Si chaque groupe de cliniciens (5, maximum 10) louent une pièce dans un bâtiment public, dans une mairie, dans une école, et qu’ils acceptent de former des étudiants et superviser leur conduite de la cure, je pense qu’il sera possible, en un an, d’évaluer l’expérience et voir si elle fonctionne ou non. La CPP a commencé avec l’auteur de ses lignes, il existe actuellement 8 CPP, les 20 cliniciens qui les portent sont d’accord pour laisser une plage horaire pour recevoir un patient adressé par le SETU ?, notre Service d’écoute téléphonique d’urgence (https://www.rphweb.fr/lieu-de-consultation.html). Ils ont assurés 46 230 consultations en 2019 (https://www.fernandodeamorim.com/details-bilan+des+activites+du+rph+2019-462.html).

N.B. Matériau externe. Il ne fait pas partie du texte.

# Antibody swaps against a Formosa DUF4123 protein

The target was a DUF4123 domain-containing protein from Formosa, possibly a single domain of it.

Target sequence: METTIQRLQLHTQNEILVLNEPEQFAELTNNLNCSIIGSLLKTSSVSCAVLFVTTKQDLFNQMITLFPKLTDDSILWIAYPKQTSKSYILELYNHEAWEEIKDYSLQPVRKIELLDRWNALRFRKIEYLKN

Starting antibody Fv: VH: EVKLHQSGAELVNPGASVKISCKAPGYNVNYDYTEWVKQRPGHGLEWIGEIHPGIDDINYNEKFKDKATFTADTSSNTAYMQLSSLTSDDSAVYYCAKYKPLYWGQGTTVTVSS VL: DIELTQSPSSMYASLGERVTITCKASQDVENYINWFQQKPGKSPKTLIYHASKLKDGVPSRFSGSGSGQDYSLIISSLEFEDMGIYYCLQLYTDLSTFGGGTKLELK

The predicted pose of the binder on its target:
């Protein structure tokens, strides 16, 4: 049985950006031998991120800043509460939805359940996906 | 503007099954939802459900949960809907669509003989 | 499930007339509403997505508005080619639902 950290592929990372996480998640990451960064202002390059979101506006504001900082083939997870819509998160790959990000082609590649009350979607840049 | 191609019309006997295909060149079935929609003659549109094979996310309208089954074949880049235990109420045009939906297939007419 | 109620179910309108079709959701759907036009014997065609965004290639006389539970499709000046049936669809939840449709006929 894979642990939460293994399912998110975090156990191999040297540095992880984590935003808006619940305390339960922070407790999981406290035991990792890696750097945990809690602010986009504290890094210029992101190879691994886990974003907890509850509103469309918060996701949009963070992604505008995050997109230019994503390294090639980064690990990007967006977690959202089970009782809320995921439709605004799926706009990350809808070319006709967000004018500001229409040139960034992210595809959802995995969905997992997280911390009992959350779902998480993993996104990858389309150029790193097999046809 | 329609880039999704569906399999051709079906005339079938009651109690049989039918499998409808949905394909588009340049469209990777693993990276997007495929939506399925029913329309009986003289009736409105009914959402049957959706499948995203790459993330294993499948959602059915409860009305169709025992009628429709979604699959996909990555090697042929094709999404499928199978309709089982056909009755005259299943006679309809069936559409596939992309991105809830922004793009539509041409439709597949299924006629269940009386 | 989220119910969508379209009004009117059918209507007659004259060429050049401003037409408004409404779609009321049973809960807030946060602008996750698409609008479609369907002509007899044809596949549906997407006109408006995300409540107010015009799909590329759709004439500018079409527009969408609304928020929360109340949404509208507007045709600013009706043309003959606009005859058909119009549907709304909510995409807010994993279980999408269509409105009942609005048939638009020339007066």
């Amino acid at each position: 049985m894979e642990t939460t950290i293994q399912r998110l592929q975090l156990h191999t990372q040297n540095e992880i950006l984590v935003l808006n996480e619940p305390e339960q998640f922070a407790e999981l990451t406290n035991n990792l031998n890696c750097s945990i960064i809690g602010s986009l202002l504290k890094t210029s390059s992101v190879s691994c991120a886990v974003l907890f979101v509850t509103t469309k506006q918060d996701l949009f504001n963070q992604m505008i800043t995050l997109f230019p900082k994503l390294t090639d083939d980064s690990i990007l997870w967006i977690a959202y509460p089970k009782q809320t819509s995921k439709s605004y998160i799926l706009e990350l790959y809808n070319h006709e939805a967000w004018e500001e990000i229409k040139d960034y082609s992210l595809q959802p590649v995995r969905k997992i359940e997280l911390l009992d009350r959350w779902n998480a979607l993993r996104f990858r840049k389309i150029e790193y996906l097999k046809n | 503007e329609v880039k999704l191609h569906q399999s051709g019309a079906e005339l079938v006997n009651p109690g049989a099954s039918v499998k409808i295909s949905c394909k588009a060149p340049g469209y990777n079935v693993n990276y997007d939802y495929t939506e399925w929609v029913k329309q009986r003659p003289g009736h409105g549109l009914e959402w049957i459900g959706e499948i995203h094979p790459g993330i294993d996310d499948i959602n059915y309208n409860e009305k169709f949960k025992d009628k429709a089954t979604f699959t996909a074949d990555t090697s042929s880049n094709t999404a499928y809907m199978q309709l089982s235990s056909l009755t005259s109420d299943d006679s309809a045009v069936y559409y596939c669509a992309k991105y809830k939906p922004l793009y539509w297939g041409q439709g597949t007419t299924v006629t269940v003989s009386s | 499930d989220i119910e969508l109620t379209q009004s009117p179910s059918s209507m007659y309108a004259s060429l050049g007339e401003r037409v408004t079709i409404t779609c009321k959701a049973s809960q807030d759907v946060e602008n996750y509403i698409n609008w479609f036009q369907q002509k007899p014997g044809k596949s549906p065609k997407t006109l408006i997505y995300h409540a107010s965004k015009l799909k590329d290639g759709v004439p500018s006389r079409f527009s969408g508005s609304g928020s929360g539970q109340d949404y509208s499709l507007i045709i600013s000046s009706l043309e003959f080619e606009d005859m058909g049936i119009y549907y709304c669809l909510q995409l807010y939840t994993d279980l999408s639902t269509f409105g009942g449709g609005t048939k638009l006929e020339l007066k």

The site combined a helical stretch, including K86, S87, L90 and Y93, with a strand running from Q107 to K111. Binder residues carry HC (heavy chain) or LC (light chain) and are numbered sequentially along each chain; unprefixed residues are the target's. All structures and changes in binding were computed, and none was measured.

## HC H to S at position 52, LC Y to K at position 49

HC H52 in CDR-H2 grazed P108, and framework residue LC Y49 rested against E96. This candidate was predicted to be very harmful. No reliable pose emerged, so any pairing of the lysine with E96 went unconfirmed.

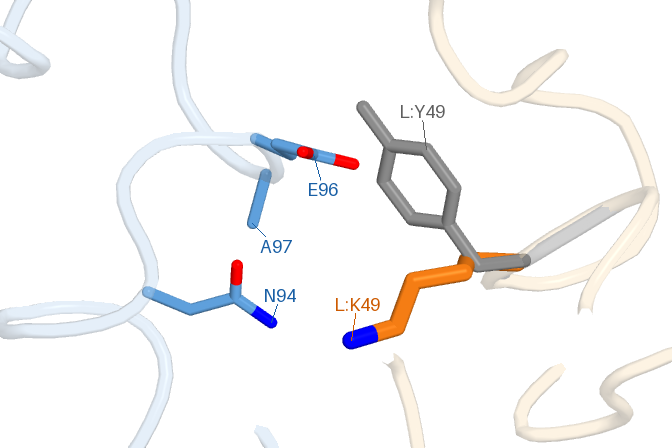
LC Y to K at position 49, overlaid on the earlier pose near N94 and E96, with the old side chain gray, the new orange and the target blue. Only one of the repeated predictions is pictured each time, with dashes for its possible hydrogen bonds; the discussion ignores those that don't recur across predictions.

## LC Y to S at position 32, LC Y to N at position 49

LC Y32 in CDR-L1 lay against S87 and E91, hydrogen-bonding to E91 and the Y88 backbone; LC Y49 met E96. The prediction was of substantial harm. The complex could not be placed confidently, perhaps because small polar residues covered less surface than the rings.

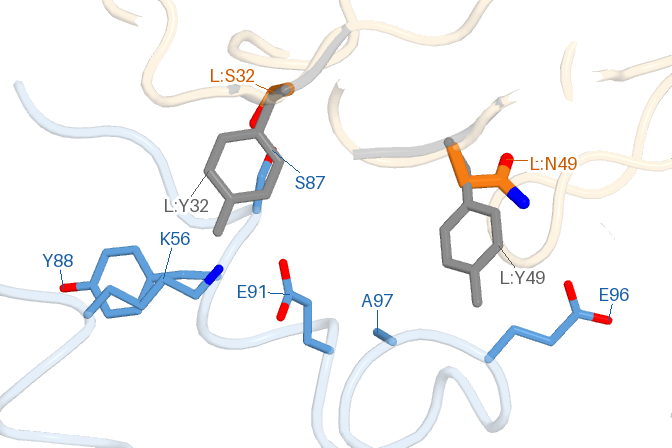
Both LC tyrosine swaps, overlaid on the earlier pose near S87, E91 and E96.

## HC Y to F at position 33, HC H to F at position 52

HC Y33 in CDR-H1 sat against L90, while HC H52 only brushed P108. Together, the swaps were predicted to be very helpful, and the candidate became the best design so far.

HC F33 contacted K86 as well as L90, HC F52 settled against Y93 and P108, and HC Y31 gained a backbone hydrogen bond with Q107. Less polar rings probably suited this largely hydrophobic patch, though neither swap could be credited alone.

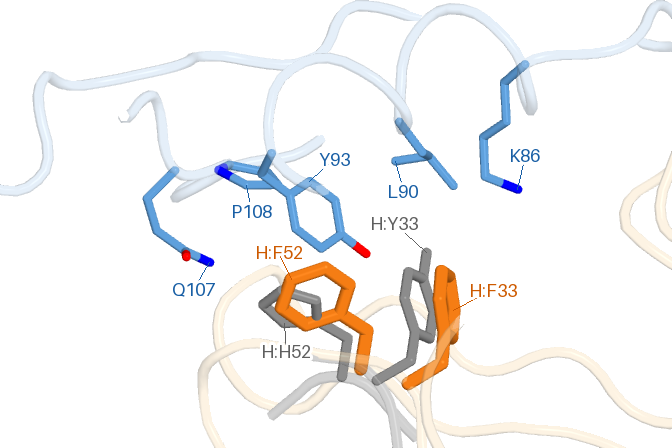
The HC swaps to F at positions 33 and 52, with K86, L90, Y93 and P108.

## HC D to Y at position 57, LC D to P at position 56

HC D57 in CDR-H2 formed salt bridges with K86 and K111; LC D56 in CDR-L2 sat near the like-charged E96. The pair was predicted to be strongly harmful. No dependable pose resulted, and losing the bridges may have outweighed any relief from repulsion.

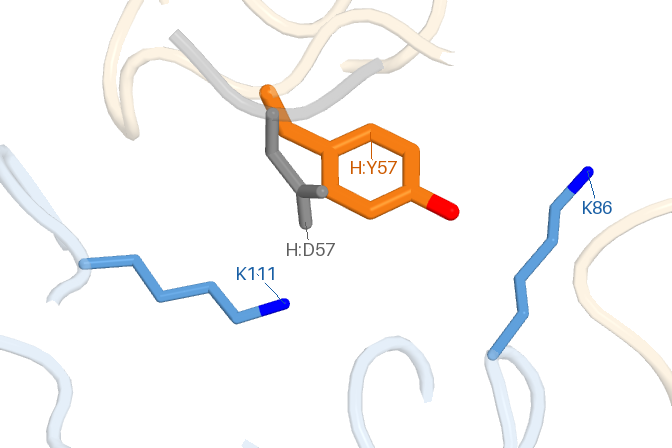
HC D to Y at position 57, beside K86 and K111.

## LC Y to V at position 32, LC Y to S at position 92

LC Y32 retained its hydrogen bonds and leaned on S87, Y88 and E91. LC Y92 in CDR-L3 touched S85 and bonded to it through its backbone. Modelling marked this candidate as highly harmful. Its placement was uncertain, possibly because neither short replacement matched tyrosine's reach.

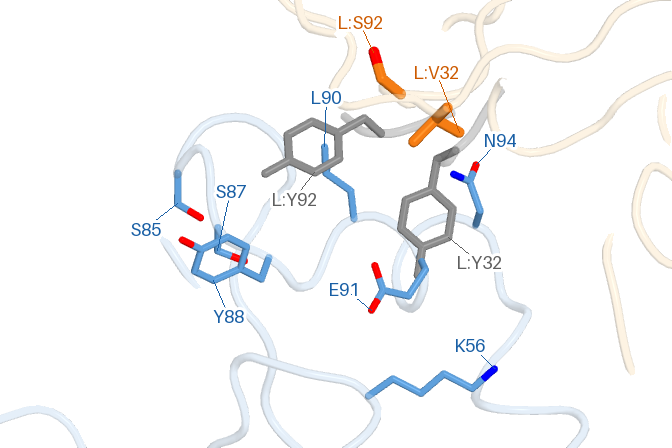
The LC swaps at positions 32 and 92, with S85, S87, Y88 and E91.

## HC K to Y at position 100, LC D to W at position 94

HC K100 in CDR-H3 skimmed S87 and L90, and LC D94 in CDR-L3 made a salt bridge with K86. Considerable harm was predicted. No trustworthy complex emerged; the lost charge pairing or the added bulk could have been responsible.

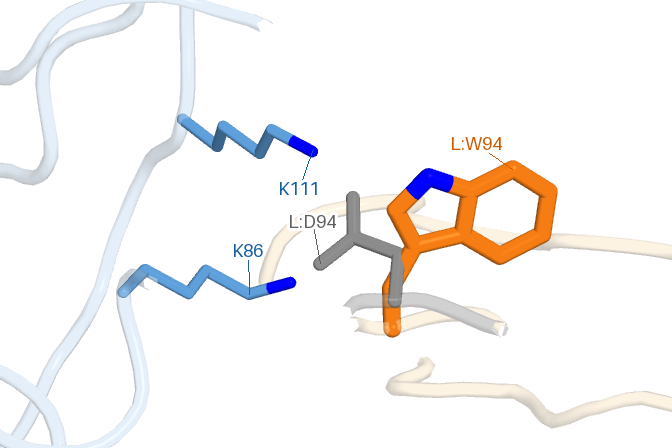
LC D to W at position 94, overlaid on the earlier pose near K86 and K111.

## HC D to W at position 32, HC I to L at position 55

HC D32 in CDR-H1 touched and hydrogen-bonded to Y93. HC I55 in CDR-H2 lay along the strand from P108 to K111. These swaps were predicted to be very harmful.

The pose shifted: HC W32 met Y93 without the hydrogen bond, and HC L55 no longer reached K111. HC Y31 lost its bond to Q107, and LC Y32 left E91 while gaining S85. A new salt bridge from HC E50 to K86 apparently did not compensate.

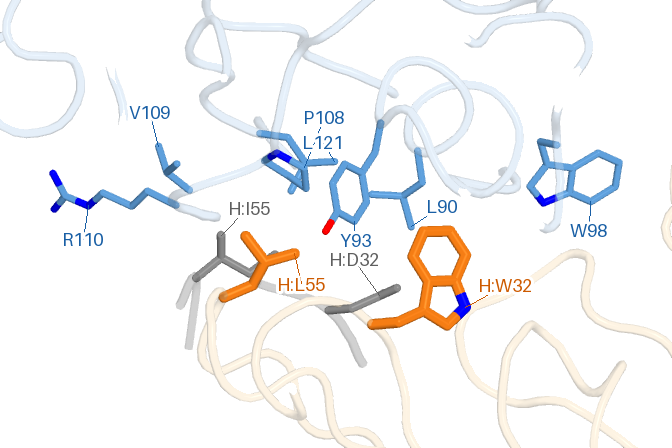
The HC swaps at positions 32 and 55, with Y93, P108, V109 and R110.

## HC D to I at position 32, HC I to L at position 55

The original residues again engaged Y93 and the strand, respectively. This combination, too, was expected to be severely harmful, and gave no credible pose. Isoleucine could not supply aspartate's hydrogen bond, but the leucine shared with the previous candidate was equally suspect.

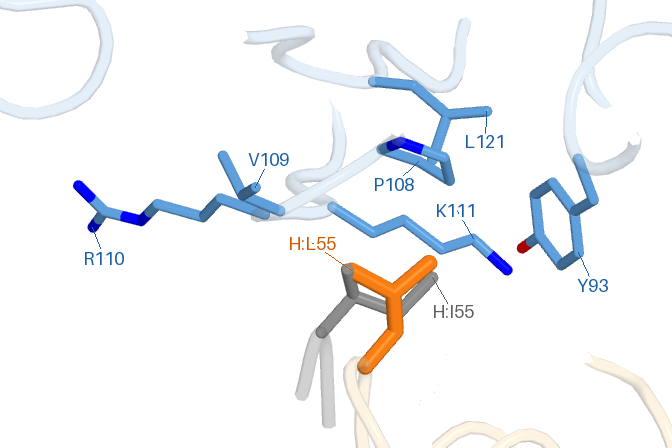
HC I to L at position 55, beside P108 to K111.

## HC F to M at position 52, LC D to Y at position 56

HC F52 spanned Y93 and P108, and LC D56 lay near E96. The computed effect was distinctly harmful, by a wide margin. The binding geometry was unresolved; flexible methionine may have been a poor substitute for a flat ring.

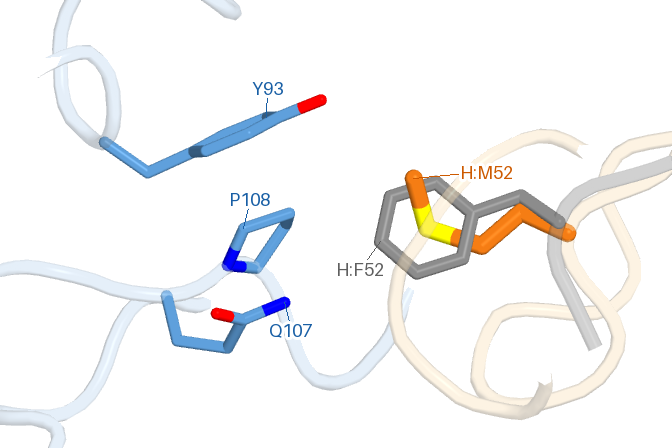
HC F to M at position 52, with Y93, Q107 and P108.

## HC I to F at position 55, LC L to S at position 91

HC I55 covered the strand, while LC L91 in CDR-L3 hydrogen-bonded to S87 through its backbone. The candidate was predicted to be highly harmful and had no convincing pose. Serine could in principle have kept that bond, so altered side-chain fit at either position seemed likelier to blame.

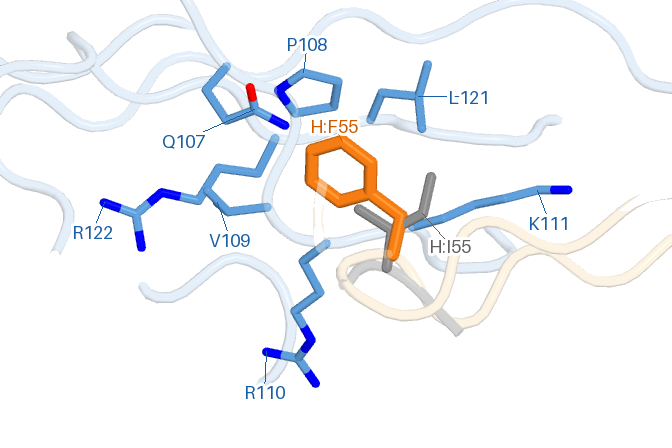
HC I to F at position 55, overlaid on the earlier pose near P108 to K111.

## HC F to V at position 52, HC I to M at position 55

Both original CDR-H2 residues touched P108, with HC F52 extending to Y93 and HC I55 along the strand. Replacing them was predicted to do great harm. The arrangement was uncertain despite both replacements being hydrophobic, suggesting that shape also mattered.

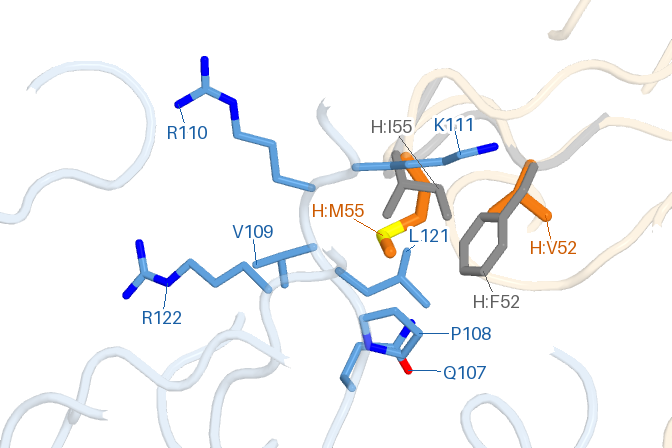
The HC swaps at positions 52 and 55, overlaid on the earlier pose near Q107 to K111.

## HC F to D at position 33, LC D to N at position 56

Cette démarche est citoyenne, dans la tradition d’Hippocrate, de Freud et de Lacan.
Se plaindre des restrictions budgétaires ne touchera en rien l’avenir de la clinique psychiatrique. En revanche, si nous nous organisons, si nous mettons en place des dispositifs créés à partir de notre désir et de nos moyens, nous allons pouvoir sortir de ce circuit d’accablement incessant. La plainte ne supporte pas le désir. Attrapons donc le taureau par les cornes et le désir par la queue, comme l’avait écrit Pica-asso. Il nous faut du désir décidé car sans cela toute demande sera molle.
Je suis à votre disposition, ainsi qu’à celle du Syndicat pour qu’une « véritable politique », au « bénéfice des enfants et de leur famille », soit mise en place. Une telle démarche honorera la psychiatrie française.